背筋が冷たくなった。まさか、爆弾を―――
「ヘェェッドバズーカァァァ!!!」
爆風が辺りを包んだ。
今の声は…たっくまんだ。
どうやらダークマミーより先に攻撃したらしい。
そして、自分は巻き込まれたらしい。
爆風にもまれながらひろきまんは思った。
爆弾魔にバズーカ撃つな、ボケ!!気付いた時、ひろきまんは病院の一室にいた。
「お、起きた?」
最後のメンバー、とっくまんの声がする。
そうか、彼が後始末してくれたようだ。
話によると、たっくまんがダークマミーより先に攻撃したおかげで、民間の人に被害は出なかったらしい。
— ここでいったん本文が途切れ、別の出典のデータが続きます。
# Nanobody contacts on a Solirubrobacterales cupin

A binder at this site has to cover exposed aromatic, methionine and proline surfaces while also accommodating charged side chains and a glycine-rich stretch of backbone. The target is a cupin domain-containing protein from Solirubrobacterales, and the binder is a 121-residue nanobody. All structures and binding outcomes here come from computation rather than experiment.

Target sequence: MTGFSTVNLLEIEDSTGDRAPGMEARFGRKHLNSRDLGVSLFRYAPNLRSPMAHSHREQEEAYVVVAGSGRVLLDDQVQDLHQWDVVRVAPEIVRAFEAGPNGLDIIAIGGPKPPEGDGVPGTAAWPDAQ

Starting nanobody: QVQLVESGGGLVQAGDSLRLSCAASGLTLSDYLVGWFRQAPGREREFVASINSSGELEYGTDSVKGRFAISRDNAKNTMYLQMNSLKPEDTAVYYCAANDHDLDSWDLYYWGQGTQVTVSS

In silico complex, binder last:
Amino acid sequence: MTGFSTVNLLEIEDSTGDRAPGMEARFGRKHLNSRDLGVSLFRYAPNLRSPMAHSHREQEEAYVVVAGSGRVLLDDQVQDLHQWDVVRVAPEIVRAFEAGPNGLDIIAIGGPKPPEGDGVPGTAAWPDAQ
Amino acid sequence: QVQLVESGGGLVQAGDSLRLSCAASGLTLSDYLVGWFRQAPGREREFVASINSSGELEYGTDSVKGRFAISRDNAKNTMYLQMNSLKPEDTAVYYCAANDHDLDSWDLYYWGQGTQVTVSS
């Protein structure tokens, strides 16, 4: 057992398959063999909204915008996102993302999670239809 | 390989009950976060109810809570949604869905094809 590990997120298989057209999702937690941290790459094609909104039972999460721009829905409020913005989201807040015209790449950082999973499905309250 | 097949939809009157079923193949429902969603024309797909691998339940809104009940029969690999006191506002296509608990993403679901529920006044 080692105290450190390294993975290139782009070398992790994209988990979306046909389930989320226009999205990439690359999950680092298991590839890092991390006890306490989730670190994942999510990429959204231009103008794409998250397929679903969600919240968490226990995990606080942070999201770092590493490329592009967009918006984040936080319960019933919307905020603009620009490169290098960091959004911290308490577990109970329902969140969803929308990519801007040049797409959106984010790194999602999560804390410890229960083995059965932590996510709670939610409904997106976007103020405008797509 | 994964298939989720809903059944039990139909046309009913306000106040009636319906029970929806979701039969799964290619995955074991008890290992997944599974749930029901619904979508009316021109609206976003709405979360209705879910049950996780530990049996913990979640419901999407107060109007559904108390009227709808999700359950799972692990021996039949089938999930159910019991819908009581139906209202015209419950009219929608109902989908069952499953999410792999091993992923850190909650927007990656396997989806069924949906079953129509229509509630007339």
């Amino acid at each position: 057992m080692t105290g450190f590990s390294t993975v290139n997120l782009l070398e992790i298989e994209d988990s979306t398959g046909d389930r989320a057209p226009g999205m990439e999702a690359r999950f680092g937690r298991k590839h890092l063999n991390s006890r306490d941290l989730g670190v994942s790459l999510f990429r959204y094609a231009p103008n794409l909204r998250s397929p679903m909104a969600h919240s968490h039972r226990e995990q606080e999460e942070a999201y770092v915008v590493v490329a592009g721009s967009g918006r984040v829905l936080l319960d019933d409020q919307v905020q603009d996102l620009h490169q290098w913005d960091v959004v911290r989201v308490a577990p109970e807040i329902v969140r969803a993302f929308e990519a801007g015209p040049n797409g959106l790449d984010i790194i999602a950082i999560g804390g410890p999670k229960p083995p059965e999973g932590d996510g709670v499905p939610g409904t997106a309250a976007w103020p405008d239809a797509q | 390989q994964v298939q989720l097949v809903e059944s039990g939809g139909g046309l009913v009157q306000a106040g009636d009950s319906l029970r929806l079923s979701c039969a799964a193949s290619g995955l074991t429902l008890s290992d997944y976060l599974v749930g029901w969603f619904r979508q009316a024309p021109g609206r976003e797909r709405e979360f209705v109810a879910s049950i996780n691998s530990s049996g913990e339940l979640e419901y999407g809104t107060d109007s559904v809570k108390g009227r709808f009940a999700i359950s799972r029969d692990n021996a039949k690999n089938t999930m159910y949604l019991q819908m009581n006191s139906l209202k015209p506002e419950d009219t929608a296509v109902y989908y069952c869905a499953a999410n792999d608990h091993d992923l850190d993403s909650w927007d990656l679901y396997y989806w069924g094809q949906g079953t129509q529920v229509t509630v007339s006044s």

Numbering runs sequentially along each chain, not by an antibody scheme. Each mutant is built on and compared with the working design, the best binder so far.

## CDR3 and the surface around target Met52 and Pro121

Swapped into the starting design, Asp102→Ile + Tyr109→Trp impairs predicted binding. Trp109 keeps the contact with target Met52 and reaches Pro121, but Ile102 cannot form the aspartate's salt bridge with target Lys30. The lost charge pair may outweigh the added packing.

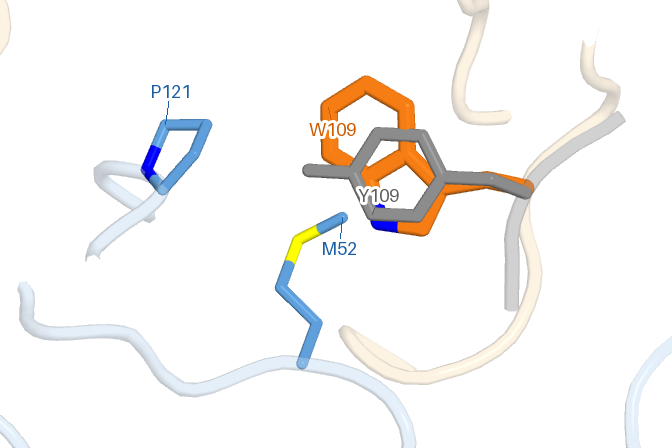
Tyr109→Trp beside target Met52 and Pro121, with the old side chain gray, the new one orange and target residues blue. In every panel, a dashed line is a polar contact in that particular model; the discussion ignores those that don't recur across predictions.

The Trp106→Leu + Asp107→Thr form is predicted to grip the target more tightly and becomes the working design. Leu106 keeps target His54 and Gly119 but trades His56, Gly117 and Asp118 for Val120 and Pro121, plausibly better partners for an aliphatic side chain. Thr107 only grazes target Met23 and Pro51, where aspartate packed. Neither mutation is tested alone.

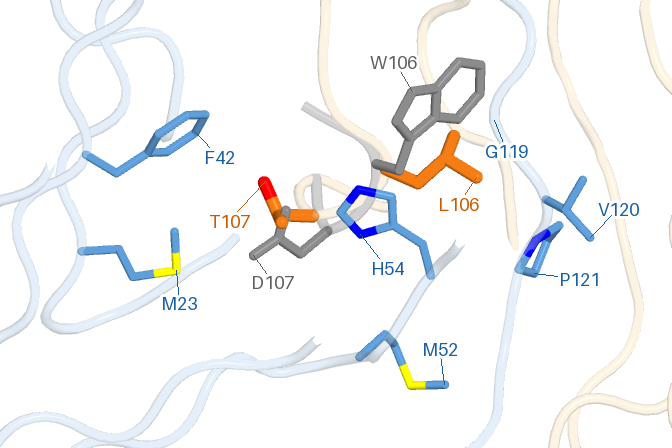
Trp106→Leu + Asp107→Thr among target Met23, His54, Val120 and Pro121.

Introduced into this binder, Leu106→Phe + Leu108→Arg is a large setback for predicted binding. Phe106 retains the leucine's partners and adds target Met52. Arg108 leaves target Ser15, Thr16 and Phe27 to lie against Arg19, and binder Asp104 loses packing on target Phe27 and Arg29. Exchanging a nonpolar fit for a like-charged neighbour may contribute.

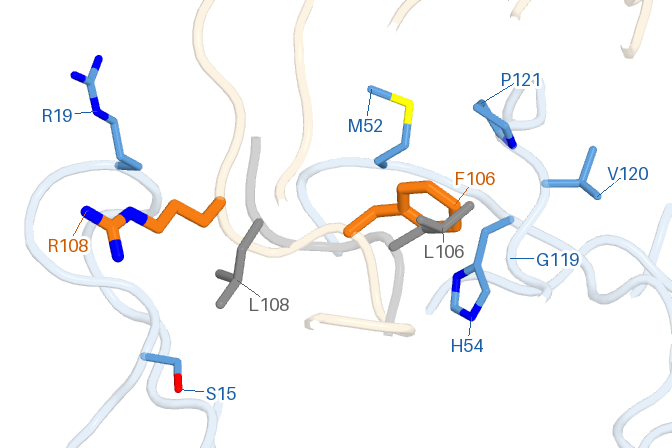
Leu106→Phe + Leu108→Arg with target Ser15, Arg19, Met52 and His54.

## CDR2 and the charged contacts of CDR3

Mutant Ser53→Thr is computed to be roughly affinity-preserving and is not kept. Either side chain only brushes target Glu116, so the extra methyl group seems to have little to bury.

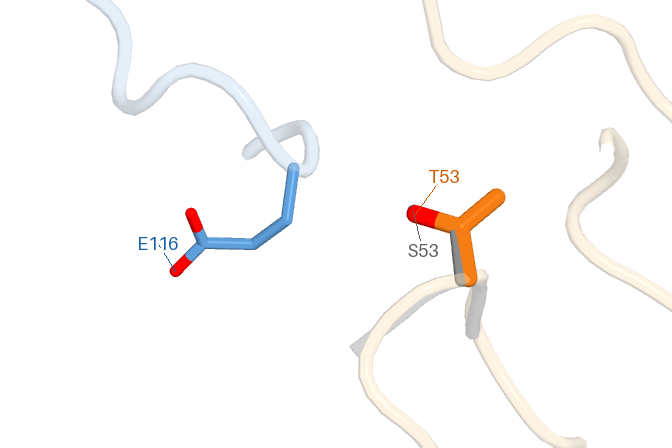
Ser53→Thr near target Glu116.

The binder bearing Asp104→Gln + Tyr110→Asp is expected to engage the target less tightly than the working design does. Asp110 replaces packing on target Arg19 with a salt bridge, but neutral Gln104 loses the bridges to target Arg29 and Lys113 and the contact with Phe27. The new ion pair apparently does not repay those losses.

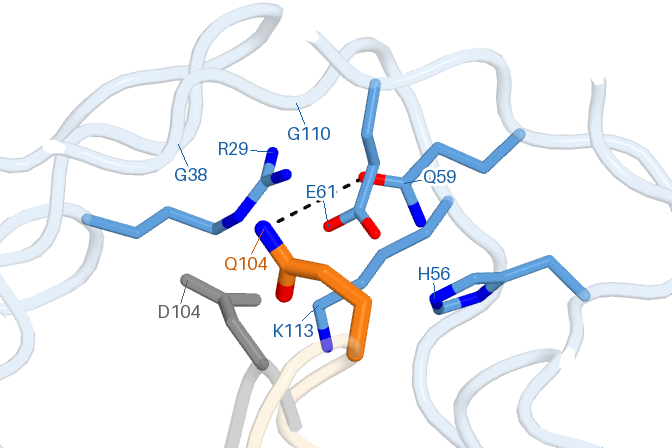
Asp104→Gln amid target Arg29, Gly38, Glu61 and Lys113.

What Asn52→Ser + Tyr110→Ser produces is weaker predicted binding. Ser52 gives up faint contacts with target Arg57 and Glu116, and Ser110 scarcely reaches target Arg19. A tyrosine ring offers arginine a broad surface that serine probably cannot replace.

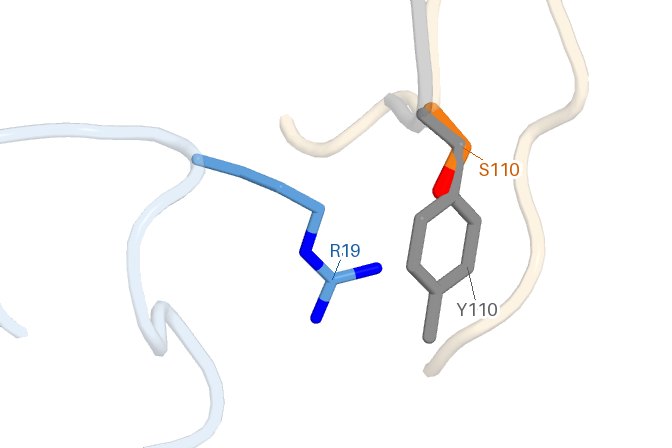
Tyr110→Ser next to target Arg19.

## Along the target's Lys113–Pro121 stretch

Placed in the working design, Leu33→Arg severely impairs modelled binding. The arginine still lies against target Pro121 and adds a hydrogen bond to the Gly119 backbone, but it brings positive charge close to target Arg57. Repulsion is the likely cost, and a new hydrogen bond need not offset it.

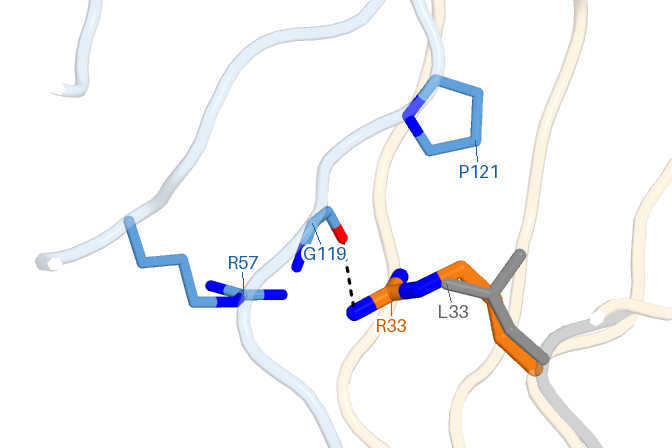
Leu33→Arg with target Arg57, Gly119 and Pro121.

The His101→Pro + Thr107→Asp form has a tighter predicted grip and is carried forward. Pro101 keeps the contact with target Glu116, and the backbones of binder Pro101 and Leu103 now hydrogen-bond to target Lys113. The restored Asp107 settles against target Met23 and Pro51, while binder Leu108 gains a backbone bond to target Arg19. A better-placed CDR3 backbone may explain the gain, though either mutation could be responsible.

ケガの功名というやつか。とっくまんの隣にはレイが座っている。
「ひろきまんさん、リンゴ食べますぅ?」
すでに皮をむきはじめている。
「…君も割と爆発に近かったよな、大丈夫だったのか?」
レイはニッコリ笑って答えた。
「ええ。じゅんぺまんさんが守ってくれましたから〜」
確かあの時彼は気絶して…
「守ってくれたんです」
……じゅんぺまんは向かいのベッドで死んだように寝ている。
実際死んでそうな気がして恐くなったので、話題を変えた。
「そういえば、たっくまんは?」
またパトロールに行かされているらしい。あいつなら例えテポドンをくらっても1時間くらいで完治するだろう。
とりあえず、今回の騒動は終わったようだ。
毎度毎度、良く生きてるなと思う。
「皆のおかげですよ」
レイが天使のような微笑みで呟く。
……彼女とは話さず意思疎通出来るかもしれない。
だが実際、その通りだ。
これまで体験してきたいくつもの事件は、このチームでないと解決できなかっただろう。
とっくに死んでいたかもしれない。
いや、きっと死んでいた。
私をリーダーとして生かしてくれる皆に、改めて感謝すべきだろう。
レイが切ってくれたリンゴはとても甘かった。
窓から見える夕焼けのばっとむ町が、一層赤くなっていく気がした。
その時、窓から見えるビルの一つが突然ハリウッドアクションのノリで吹っ飛んだ。
破片が四方に飛び散る。
その中でもひときわ大きな破片がこっちに飛んで来た。
もうだいたい察しはつくが……
たっくまんだった。
疲れました…でもまだ書きたい話はたくさんあります。誰か読んでくれる人がいたら嬉しいです。